The essence of an optical module is system integration: purchasing optical chips, electrical chips, and optical components, then assembling them into a complete module through packaging processes. The barrier does not lie in the assembly itself. The true profit pools and competitive advantages are concentrated at the two ends of the supply chain: upstream laser chips and switching chips. Chinese manufacturers dominate the middle-stage assembly process.
Therefore, the claim that “InnoLight is crushing Lumentum and Coherent” should be viewed on two levels. In terms of module market share, it holds true—InnoLight has indeed surpassed these two established U.S. manufacturers. However, when it comes to profit quality, it’s a different story.
Lumentum and Coherent are precisely positioned upstream. They hedge against supply shortages through vertically integrated laser chip production, and the advantages of III-V platforms such as indium phosphide and gallium arsenide in high-power applications remain real today. Moreover, these two companies are not defeated rivals—they are upstream players rapidly recovering. Lumentum’s revenue increased by 58% year-over-year in the first quarter of fiscal year 2026, with gross margin rising from 28% to 34%.
Coherent reported a single-quarter revenue of $1.81 billion, a 21% year-over-year growth. Data center and communications businesses now account for 75% of total revenue, with growth exceeding 40%. Non-GAAP gross margin increased to 39.6%.
An even sharper point lies ahead. Yi Zhongtian’s trillion-dollar valuation bet hinges on the transition to CPO architecture. And CPO cannot do without CW light sources and indium phosphide substrates—both of which lie squarely in the domain of U.S. manufacturers.
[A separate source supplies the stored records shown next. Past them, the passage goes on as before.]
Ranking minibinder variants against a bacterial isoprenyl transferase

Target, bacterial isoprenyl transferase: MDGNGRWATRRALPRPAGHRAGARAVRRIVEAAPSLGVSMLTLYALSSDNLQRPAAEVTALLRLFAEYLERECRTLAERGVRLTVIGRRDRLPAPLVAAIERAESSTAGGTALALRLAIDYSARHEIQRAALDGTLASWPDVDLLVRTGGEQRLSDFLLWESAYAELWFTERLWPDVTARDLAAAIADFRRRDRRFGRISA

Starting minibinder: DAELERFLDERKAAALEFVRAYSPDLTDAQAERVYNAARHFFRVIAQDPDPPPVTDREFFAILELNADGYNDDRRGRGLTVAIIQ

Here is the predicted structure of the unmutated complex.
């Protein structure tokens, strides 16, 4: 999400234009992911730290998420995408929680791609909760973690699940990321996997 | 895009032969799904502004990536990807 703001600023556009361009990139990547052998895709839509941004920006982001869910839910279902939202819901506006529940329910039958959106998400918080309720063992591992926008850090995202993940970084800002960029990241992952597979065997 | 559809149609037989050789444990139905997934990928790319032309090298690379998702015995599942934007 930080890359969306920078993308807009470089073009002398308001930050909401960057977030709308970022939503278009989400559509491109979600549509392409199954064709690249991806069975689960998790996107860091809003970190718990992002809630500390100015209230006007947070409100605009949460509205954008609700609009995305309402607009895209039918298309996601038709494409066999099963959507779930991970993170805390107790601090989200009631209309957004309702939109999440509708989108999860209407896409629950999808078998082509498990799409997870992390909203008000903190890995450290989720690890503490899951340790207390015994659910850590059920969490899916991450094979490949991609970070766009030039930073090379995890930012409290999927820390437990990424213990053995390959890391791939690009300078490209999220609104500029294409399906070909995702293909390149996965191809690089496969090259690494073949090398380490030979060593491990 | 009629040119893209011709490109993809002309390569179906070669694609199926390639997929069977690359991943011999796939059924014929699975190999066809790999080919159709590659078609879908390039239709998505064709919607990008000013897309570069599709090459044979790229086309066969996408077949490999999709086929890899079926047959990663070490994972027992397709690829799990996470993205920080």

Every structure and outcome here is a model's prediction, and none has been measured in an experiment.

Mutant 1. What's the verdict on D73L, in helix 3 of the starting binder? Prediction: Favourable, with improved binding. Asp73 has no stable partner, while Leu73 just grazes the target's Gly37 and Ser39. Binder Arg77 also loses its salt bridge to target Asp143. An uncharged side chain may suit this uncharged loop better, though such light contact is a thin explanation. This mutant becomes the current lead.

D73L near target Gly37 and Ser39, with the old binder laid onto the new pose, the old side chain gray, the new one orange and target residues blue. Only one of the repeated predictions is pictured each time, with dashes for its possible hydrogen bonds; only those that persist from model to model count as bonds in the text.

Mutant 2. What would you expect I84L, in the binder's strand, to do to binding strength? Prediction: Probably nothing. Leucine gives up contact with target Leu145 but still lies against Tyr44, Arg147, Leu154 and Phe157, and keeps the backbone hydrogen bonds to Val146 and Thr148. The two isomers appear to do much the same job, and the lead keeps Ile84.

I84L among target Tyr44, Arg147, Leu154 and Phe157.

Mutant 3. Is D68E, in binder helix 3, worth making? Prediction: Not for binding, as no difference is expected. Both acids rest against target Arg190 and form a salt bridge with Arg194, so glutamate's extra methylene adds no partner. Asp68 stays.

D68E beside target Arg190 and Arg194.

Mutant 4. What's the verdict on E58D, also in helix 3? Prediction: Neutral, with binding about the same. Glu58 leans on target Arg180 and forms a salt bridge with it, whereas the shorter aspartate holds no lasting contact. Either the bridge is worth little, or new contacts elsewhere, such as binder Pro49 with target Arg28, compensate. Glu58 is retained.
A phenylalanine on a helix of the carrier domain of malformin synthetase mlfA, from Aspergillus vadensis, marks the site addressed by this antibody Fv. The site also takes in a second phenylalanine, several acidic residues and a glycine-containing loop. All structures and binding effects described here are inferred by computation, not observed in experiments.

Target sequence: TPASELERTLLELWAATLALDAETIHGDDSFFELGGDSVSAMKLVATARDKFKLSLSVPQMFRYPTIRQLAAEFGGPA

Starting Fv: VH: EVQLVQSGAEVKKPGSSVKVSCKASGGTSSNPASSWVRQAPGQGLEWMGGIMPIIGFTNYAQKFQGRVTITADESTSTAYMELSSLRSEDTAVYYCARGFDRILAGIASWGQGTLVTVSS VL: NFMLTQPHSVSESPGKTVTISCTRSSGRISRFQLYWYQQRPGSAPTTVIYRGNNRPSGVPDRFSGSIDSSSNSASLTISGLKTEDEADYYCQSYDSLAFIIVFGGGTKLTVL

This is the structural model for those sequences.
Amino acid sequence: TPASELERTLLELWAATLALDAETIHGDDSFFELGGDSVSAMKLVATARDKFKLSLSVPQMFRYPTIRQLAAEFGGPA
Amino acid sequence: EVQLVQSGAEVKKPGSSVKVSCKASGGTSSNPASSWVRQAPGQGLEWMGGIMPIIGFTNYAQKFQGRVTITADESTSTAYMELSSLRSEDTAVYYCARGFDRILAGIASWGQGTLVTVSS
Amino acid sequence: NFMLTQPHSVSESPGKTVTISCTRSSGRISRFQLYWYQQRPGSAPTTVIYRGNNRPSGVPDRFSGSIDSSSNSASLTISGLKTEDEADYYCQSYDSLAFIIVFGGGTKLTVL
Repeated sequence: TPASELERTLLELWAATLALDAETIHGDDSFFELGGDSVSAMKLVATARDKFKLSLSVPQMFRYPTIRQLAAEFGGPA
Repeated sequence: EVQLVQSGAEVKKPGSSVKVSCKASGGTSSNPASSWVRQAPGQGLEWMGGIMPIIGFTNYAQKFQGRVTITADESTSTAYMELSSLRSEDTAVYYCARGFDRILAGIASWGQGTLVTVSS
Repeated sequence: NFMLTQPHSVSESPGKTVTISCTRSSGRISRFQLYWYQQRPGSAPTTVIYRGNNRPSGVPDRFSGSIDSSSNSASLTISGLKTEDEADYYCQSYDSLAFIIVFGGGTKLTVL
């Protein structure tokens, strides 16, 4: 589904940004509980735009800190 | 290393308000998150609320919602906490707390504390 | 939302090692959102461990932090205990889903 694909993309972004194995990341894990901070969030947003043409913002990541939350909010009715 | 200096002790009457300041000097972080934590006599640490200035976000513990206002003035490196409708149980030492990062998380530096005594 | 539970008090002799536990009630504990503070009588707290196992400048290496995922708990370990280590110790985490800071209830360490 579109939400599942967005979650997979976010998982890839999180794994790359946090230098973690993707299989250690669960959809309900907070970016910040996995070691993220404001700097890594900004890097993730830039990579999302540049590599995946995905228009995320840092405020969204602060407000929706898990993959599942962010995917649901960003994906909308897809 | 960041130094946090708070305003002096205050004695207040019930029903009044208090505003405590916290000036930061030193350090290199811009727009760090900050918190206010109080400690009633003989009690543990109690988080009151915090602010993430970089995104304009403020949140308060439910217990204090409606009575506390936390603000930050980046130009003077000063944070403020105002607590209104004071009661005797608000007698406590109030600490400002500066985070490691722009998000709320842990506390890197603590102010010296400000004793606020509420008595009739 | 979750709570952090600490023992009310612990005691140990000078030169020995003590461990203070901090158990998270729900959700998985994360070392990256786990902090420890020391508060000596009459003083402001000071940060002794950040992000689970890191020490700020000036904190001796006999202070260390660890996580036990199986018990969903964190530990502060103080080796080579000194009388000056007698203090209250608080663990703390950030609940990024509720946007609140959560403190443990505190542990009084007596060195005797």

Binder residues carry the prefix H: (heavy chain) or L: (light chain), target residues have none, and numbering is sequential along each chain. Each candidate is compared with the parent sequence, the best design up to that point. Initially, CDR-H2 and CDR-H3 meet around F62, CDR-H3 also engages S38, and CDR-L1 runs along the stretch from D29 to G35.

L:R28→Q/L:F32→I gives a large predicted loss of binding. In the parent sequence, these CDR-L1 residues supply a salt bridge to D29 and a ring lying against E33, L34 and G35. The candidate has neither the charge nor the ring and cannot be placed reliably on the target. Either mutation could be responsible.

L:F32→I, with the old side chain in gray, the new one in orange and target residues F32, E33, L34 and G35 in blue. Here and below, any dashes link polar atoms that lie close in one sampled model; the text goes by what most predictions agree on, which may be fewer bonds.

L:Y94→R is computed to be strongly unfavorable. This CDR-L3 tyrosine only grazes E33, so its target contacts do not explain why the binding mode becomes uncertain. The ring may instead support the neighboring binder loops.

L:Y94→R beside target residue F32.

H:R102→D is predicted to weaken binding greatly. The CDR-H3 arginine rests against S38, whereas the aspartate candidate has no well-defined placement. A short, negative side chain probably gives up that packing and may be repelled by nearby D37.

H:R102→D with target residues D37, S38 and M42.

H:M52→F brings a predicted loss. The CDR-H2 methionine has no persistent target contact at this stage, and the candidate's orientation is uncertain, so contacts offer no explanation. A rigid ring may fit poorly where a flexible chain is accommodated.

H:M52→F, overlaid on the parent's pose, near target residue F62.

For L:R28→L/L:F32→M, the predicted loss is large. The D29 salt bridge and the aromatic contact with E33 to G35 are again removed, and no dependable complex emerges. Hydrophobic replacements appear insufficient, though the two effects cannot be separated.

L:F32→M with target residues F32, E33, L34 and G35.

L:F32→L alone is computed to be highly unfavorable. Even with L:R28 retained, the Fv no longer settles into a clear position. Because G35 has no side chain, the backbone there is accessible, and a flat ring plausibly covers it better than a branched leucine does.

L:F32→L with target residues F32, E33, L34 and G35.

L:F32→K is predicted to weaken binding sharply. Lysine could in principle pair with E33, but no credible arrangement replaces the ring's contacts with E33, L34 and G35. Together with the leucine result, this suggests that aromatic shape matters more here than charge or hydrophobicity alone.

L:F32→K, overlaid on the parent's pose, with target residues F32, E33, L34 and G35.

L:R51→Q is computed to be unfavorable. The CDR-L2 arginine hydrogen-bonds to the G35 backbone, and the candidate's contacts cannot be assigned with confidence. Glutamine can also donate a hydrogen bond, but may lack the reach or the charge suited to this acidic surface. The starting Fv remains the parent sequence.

Coherent is doubling its indium phosphide capacity; its facility in Sherman, Texas, is the world’s most advanced indium phosphide production line, ramping up CW lasers specifically for solutions including NVIDIA’s CPO.
The more Yi Zhongtian bets on architecture upgrades, the more he is expanding the market share for upstream U.S. chip manufacturers. Thus, Yi Zhongtian earns money from assembly and components, while Coherent and Lumentum earn money from chips. The latter are thinner, slower, yet more durable.
This is also why people often mention "Yuanjie High-Power Laser Diodes" alongside "Yi Zhongtian." Yuanjie Technology represents China’s effort to climb up the laser chip supply chain. Its 100G EML has already passed customer validation in 2025 and is set to enter mass production in 2026, while its CW 100mW high-power light sources have achieved bulk deliveries, with first-quarter revenue more than tripling year-over-year. If China can truly break through at this critical bottleneck—EML and high-power laser chips—then Yi Zhongtian’s moat will extend from assembly to chip-level integration, making the partnership truly robust. If it fails to climb this high, no matter how cost-effective it is, it will still only be earning hard-earned profits.
This is the true hidden variable for measuring the long-term value for money among the three—not who has a lower PEG, but whether China’s optical module industry can seize the profit pool from upstream players.
Whether time will prove the value of optical modules and computing power is unknown. But at least, those standing in the light should first clarify which beam they are standing in.